Exercise goal: Locate the line that contains "With D57T/R104K, predicted" in the entries below, then repeat it and every following line through the line that contains "## Round 3: V32I/A98Y", exactly, and no others.

.....

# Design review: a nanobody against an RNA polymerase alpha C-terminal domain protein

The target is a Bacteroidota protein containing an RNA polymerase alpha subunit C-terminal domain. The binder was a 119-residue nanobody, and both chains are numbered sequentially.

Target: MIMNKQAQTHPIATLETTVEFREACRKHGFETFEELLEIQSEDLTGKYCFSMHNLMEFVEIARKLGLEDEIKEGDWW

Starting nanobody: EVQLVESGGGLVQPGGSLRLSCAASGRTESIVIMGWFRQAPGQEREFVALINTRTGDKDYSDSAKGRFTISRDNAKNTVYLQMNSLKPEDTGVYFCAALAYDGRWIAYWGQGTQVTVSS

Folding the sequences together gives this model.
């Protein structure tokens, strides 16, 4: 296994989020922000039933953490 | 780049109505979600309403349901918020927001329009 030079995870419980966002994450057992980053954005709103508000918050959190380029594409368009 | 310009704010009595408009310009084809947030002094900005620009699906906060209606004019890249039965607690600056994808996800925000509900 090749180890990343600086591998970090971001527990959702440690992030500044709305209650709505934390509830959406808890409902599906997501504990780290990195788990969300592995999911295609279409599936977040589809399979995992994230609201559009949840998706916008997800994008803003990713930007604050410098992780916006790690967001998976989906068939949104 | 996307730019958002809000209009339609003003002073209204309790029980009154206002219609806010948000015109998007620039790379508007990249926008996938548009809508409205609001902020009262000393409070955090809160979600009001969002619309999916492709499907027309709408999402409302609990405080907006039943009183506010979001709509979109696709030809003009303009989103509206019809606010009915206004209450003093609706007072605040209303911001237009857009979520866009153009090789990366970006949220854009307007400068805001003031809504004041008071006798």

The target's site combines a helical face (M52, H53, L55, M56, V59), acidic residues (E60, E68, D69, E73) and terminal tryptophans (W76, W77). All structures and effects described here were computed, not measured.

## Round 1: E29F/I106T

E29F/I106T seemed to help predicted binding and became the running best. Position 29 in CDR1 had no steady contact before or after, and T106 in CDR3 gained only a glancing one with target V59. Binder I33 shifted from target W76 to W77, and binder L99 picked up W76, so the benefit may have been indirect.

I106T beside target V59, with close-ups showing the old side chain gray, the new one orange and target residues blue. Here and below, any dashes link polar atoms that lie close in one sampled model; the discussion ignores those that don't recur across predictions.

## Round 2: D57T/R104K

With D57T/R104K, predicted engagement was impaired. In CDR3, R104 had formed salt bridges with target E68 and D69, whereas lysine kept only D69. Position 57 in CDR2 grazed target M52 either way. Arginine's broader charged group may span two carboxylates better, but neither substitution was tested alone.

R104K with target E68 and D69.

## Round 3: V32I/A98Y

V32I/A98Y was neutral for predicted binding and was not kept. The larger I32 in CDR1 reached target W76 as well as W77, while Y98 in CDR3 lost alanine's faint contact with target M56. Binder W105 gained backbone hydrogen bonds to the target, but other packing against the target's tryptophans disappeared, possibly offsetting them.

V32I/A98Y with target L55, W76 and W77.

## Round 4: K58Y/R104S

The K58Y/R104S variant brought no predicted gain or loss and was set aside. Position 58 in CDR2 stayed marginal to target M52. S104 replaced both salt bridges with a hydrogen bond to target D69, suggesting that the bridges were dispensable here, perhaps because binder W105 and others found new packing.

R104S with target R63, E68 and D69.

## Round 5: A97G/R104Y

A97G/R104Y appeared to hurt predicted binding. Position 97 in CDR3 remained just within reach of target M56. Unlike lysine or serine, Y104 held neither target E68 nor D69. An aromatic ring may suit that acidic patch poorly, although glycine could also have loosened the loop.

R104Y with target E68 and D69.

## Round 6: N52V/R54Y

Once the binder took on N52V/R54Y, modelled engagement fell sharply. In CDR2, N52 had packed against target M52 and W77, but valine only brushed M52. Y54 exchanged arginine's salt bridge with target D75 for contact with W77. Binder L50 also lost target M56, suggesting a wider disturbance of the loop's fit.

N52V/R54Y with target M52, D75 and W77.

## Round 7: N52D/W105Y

.....

Answer section:
With D57T/R104K, predicted engagement was impaired. In CDR3, R104 had formed salt bridges with target E68 and D69, whereas lysine kept only D69. Position 57 in CDR2 grazed target M52 either way. Arginine's broader charged group may span two carboxylates better, but neither substitution was tested alone.

R104K with target E68 and D69.

## Round 3: V32I/A98Y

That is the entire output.